Le Conseil constitutionnel juge que ce défaut caractérisé entraîne une inéligibilité pour une durée de trois ans à compter de la date de sa décision. L’analyse de cette solution nécessite d’examiner la caractérisation d’un manquement grave aux règles de financement avant d’aborder la sanction d’inéligibilité prononcée par le juge.
**I. La caractérisation d’un manquement grave aux règles de financement électoral**
**A. L’exigence impérative de transparence financière des campagnes électorales**
Le Conseil constitutionnel rappelle que chaque candidat doit établir un compte de campagne lorsqu’il obtient au moins 1 % des suffrages exprimés lors des élections. Ce document comptable « retrace, selon leur origine, l’ensemble des recettes perçues et, selon leur nature, l’ensemble des dépenses engagées ou effectuées ».
Le dépôt du compte doit impérativement intervenir avant le dixième vendredi suivant le premier tour du scrutin auprès de la commission nationale compétente. Cette règle garantit que les moyens financiers utilisés par les candidats restent conformes aux limites fixées par la loi pour assurer l’égalité des armes.

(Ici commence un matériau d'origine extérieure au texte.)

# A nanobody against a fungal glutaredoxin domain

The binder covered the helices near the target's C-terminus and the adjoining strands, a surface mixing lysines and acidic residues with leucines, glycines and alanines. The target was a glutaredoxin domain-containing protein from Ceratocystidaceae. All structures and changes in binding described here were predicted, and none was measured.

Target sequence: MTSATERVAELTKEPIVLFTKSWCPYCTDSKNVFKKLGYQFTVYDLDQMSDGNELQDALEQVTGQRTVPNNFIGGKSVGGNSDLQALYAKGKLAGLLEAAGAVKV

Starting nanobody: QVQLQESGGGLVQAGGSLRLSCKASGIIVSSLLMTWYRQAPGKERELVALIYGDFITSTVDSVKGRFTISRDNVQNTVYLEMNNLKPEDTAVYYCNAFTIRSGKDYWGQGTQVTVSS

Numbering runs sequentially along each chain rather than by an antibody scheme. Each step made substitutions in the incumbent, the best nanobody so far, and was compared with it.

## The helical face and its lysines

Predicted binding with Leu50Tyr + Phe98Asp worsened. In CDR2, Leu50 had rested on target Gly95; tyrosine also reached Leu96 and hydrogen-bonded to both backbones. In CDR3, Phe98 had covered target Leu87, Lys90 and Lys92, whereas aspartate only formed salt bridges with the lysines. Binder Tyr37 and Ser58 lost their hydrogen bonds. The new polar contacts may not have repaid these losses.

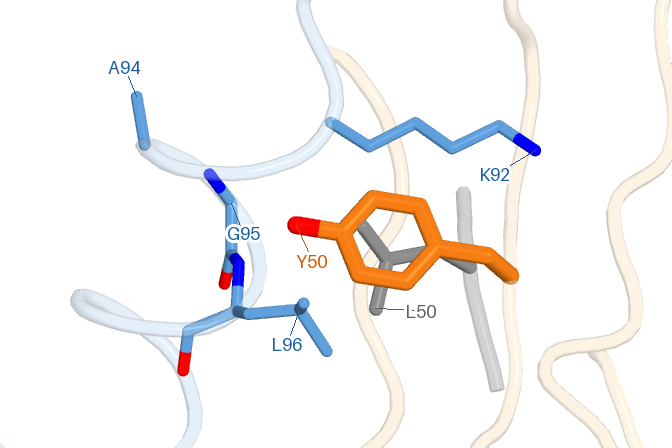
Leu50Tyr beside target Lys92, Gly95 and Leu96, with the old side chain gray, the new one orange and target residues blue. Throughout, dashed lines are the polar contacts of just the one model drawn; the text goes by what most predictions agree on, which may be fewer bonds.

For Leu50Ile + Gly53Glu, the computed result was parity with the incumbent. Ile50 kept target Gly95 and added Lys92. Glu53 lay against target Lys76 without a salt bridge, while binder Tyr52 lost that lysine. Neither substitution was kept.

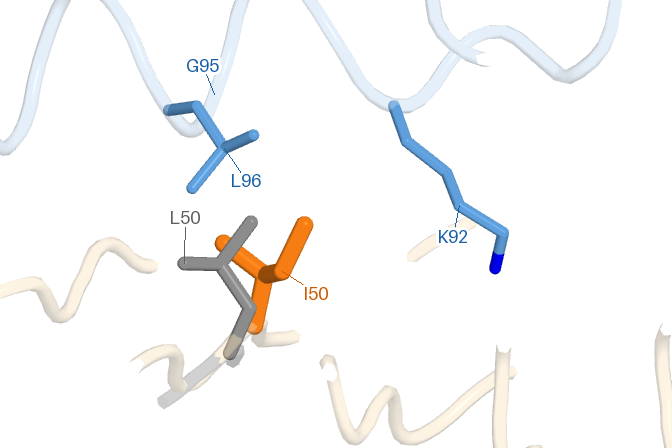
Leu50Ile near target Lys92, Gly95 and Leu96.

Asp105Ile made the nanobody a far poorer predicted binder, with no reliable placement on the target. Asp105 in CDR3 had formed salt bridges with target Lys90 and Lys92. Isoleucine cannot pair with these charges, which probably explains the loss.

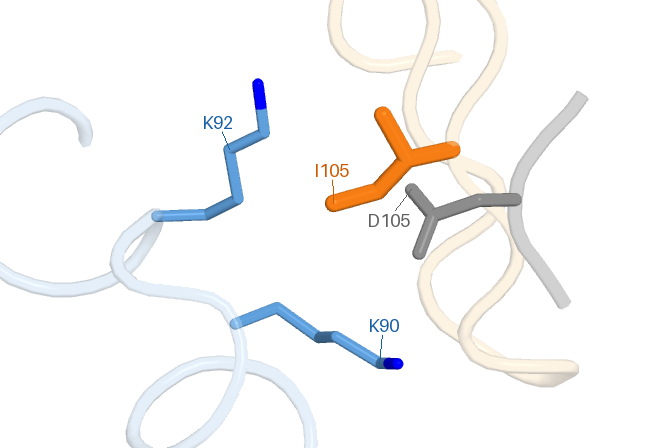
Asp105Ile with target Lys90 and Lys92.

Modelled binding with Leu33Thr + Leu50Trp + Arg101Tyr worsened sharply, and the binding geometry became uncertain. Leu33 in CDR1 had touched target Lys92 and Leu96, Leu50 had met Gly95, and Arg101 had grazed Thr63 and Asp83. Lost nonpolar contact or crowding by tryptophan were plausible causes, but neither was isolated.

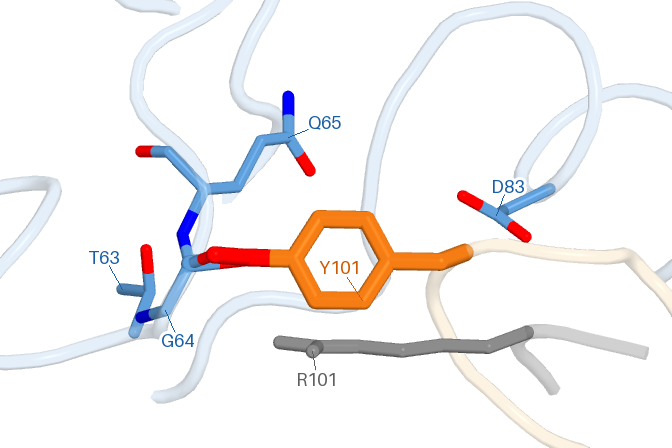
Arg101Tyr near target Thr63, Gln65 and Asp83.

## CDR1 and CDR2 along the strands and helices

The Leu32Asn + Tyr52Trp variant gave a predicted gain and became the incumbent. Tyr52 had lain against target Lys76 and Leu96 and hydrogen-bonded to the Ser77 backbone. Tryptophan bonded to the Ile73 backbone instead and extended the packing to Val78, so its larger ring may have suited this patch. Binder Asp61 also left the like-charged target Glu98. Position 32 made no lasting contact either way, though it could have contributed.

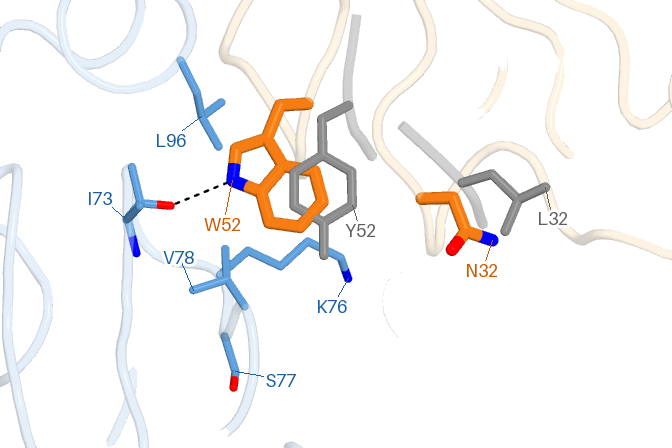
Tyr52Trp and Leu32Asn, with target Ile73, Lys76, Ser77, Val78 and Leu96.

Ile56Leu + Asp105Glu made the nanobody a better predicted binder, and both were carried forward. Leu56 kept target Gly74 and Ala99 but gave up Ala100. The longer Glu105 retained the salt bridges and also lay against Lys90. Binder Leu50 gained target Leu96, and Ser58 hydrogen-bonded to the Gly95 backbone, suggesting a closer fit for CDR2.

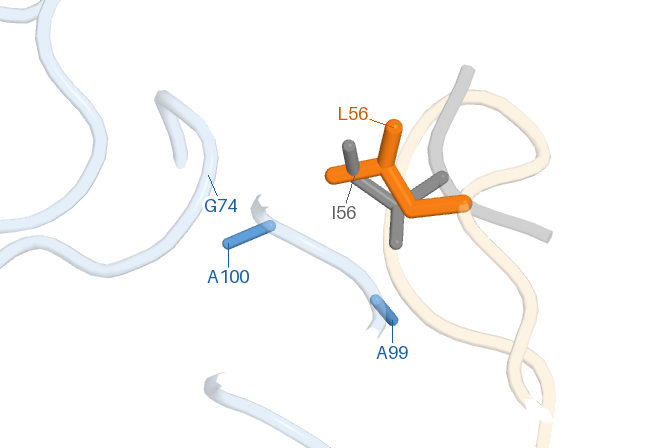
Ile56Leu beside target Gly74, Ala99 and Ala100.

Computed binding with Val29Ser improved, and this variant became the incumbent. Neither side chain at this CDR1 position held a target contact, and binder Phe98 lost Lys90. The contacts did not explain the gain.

**B. L’absence de justification face au défaut de dépôt du compte**
En l’espèce, le candidat n’a pas déposé de compte de campagne à l’expiration du délai alors qu’il y était strictement tenu par les textes. Le juge note qu’il « ne résulte pas de l’instruction que des circonstances particulières étaient de nature à justifier la méconnaissance des obligations » de dépôt.
Le silence du candidat durant la phase d’instruction confirme le caractère délibéré ou du moins la négligence fautive dans la gestion de ses obligations déclaratives. Cette omission constitue une atteinte directe au contrôle exercé par l’État sur la probité des élus et la sincérité des dépenses engagées.
**II. La sanction de l’inéligibilité au regard de la particulière gravité du manquement**
**A. Le cadre juridique de la sanction d’inéligibilité**
La loi organique dispose qu’en cas de « manquement d’une particulière gravité aux règles de financement », le Conseil peut déclarer le candidat inéligible. Cette disposition permet au juge d’écarter ceux qui ne respectent pas les conditions de dépôt prescrites à l’article L. 52-12 du code électoral.
Le juge dispose d’un pouvoir d’appréciation souverain pour qualifier la gravité des faits en fonction de l’ampleur des sommes en jeu ou de l’absence de compte. Le défaut total de présentation des documents financiers est traditionnellement considéré comme l’un des manquements les plus sévères par la jurisprudence électorale.
**B. La rigueur de la sanction de trois ans d’inéligibilité**
Compte tenu de la gravité du manquement, le Conseil décide qu’il « y a lieu de prononcer l’inéligibilité […] à tout mandat pour une durée de trois ans ». Cette durée maximale souligne la volonté du juge de protéger l’ordre public électoral contre les pratiques opaques ou les désintérêts comptables.
La sanction prend effet à compter de la décision et entraîne l’interdiction pour l’intéressé de se présenter à tout nouveau scrutin durant cette période triennale. Cette décision sera publiée au Journal officiel de la République française et notifiée aux autorités compétentes pour en assurer la pleine exécution.